Monday, August 1, 2022

All That Wilts Shall Bloom Again

An Artist's Rendering of Me on July 31. 
Source: An Amazon vendor that has absolutely no business selling or marketing these stickers to non-adults. 


Summer Reading Program. 

If you know, you know. 

I thought I knew. I have, after all, worked in libraries now for 16 summers; more summers than not, I was a front-line worker. For four of those summers, I managed people who were completely immersed in it. And of course, I had my good friend and veteran Children's Librarian, Abby Johnson, to blog and share firsthand accounts of the programs, the intensity, the added desk shifts, the madness. The fucking madness of it all. I thought I knew. 

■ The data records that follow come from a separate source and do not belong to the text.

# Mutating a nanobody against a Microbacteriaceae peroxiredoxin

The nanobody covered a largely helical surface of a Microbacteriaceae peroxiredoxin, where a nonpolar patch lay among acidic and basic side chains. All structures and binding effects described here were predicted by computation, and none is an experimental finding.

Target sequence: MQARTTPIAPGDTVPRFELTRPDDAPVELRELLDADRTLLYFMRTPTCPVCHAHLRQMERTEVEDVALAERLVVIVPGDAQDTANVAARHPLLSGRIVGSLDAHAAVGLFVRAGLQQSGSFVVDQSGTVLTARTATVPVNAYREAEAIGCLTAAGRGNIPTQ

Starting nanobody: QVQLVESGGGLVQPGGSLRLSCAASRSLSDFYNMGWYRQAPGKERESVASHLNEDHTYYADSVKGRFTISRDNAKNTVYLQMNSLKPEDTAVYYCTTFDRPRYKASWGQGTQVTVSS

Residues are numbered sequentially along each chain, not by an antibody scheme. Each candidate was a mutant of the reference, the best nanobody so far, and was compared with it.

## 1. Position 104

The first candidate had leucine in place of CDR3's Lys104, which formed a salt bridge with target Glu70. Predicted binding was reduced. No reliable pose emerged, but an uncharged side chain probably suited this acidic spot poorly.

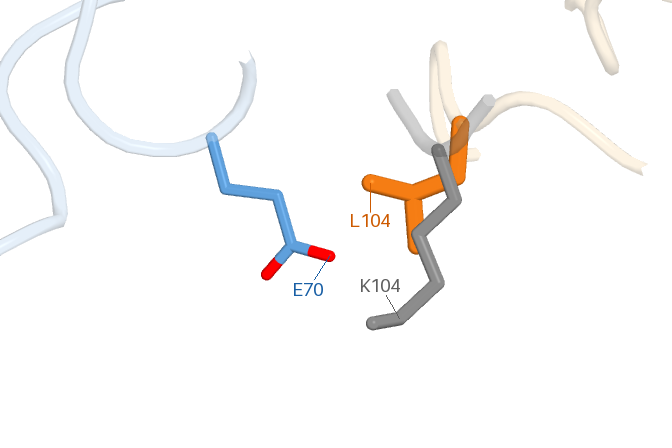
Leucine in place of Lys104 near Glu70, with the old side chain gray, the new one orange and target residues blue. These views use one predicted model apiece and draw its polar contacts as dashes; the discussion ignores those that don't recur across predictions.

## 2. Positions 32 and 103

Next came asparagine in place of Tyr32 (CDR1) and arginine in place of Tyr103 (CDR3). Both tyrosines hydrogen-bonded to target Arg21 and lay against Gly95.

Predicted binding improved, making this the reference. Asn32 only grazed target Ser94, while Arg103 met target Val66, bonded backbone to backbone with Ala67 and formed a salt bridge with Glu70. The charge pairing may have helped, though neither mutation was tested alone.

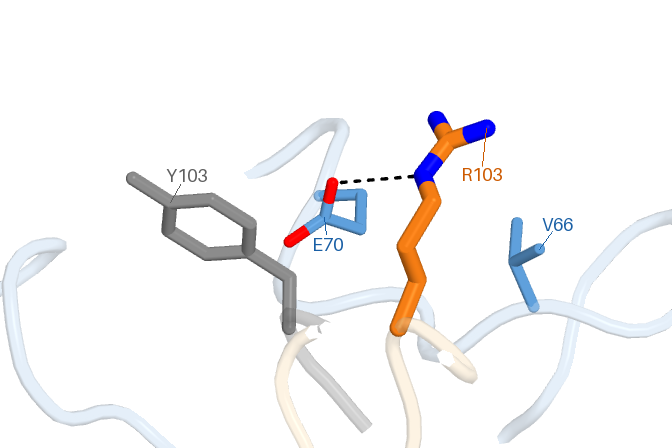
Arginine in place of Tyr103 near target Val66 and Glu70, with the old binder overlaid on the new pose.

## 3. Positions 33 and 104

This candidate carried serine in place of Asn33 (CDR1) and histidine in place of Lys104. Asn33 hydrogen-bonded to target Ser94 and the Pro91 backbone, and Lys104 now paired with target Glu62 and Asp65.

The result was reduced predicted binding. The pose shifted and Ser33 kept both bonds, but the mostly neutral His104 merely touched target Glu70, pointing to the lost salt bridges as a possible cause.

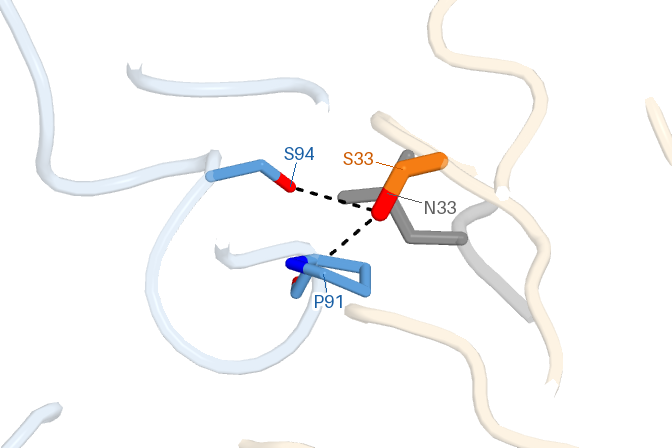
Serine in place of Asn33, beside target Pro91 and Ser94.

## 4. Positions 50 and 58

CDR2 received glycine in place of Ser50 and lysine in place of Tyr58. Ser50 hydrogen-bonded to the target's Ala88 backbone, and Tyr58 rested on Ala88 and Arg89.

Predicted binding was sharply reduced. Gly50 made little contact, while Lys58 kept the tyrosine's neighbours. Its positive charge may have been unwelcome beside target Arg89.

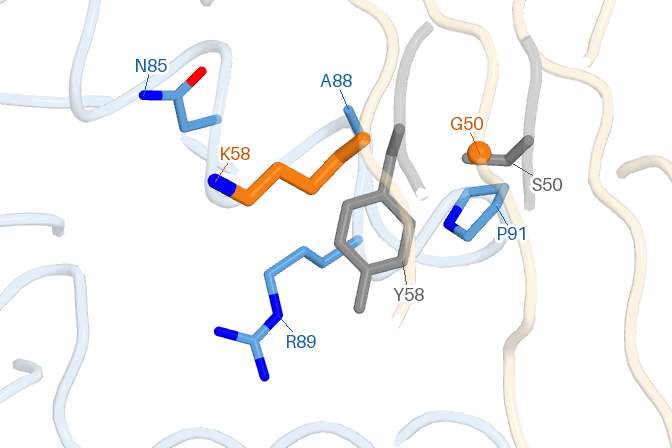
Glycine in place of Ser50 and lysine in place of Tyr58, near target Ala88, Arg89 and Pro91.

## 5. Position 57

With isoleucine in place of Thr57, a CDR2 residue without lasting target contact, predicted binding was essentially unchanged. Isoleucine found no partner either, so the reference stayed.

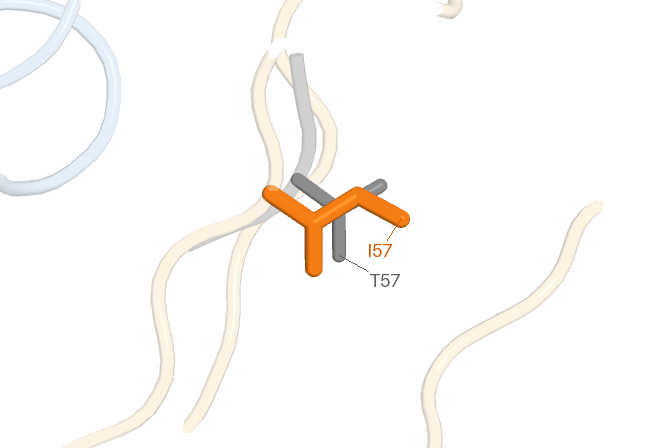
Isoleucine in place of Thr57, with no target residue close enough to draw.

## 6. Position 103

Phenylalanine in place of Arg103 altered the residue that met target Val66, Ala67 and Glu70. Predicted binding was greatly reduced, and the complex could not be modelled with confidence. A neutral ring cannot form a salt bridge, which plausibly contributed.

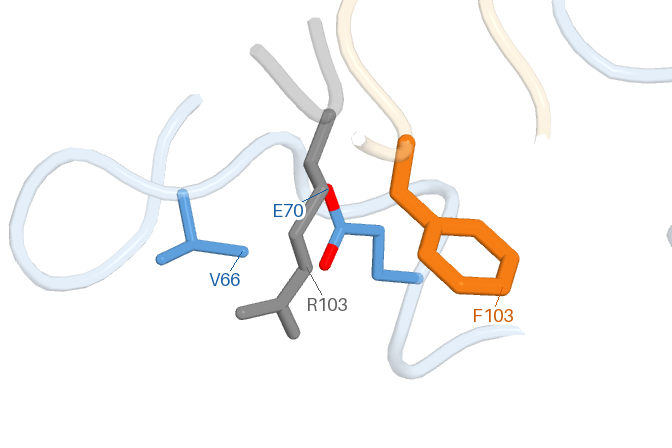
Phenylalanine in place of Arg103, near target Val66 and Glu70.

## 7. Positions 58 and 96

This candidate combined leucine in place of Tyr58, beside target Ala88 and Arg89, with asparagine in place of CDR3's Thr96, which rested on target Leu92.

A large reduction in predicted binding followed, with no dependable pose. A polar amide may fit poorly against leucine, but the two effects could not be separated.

Comrades, I knew nothing. Not until this (distressingly hot) summer, my first in a 100%-immersed-in- Youth-Services-management gig, did I truly learn what it means to live through Summer Reading Program at a public library. And when I say "live through", what I really mean is "endure". Slog through? Melt and droop and ooze through? Whatever. A post I made on Facebook, relatively early on during Summer Reading Program, sums it up pretty well:  



And of course, what have I to complain about? It was the librarians and assistants in my department who I feel did the lion's share of the work: they are the ones who planned and staffed the programs that drew in hordes of children and families and caretakers. I just provided all the desk staffing and moral support I could and tried to keep the schedule in order and helped with program cleanup when I could and tried not nag folks too much about their timecards. But whatever, we all played our role in what, I'm told, was a pretty successful Summer Reading Program. However, by early July, I was dragging myself home every day, fairly wilting from the heat and my ears still ringing from the incessant hollering and screams (I promise, it's a Children's Department, not a torture chamber) and not able to do much except hunker down in my chilly, darkened living room, pulling faces at the cats and trying to remember a time before or after Summer Reading Program. 

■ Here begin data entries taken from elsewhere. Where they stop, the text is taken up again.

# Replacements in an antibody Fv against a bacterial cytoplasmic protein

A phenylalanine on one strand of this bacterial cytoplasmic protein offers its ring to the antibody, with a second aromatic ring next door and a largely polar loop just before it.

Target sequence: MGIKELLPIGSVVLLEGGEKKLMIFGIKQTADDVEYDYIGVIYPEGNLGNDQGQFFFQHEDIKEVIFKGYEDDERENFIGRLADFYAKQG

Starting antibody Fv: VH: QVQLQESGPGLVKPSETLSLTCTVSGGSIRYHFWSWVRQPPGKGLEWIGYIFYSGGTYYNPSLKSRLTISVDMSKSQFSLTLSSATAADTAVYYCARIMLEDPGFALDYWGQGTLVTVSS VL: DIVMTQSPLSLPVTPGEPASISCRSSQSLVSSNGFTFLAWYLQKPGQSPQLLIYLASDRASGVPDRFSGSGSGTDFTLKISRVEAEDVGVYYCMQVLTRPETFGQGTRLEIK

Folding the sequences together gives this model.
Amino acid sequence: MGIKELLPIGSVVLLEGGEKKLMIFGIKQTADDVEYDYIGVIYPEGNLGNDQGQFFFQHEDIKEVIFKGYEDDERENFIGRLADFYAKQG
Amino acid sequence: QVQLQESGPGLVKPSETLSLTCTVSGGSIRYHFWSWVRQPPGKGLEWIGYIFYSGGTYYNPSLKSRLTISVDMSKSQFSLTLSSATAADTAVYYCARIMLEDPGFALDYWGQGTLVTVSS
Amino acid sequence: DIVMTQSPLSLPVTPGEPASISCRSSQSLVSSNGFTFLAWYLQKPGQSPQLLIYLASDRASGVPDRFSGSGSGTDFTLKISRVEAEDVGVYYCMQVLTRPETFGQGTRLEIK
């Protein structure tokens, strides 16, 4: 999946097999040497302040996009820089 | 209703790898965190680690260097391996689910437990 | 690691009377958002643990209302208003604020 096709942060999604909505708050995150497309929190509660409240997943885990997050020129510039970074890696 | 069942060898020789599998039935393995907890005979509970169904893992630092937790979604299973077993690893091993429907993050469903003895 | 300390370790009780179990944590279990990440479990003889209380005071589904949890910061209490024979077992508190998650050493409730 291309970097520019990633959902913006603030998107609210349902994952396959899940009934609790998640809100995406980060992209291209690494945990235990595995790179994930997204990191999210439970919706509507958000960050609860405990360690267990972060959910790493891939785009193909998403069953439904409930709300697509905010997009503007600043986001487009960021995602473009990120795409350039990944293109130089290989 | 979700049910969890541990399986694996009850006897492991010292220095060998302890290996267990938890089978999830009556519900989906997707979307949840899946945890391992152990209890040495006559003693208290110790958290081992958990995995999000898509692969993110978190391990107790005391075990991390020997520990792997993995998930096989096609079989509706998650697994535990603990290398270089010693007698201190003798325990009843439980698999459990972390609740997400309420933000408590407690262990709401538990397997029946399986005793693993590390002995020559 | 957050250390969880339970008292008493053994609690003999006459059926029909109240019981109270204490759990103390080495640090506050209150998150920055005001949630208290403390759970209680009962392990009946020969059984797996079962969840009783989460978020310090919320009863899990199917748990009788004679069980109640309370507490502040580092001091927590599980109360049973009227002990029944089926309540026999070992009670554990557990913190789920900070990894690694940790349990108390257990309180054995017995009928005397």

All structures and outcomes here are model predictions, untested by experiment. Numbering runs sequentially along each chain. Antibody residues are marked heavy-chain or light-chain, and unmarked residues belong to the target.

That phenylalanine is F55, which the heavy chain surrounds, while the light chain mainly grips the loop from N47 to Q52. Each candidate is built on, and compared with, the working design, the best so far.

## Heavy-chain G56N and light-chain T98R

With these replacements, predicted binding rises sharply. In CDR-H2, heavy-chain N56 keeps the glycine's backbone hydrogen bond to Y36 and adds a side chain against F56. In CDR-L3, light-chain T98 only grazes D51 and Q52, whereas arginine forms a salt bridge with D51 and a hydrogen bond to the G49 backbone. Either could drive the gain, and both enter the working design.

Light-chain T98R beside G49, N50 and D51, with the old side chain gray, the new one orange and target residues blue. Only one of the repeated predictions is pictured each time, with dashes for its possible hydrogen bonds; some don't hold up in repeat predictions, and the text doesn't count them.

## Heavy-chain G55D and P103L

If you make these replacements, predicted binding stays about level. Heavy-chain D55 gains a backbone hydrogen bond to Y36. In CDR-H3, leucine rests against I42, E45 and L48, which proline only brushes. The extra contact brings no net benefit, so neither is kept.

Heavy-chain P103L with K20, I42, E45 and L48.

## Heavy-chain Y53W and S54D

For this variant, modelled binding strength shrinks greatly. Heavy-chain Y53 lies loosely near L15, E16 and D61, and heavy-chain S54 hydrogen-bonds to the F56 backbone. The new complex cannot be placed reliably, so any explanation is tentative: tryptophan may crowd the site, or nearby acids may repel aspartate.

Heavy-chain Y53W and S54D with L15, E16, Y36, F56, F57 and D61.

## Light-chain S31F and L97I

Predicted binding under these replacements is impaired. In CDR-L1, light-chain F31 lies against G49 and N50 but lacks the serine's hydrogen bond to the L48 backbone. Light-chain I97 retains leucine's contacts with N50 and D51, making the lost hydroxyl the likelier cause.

It was fun. Fun and funny and frenetic and frickin challenging in all the good ways, but I am not going to pretend even in the slightest that I'm sorry that it's over for another 10 months or so. Because, while my wall calendar and desk calendar are still open to June 1, Summer Reading Program officially ended on July 31. RIP, Oceans of Possibilities. We'll catch you on the flipside, in your resurrected form sometime next May. 

It's actually kind of fitting that the first day of Life After Summer Reading Program starts today, on August 1. Some of my witchywoowoo friends celebrate Lughnasadh on August 1; it is the first of the harvest festivals, one in which we harvest the fruit we had sown in the spring. We celebrate our harvests knowing that the dark winter is coming, reminding ourselves that all that falls shall rise again. Including us. And including Summer Reading Program. But for now, a fallow time. A time of rest. 

So, okay, it's a bit of a stretch, but you get the idea. Summer Reading Program has passed for another year, and hopefully the year marches on to a cooler, gentler time, and those of us who wilted under the heat and work of summer can rise and thrive, at least briefly, once again. 

Except maybe the flowers I tried to grow on my patio this summer. They're fucked.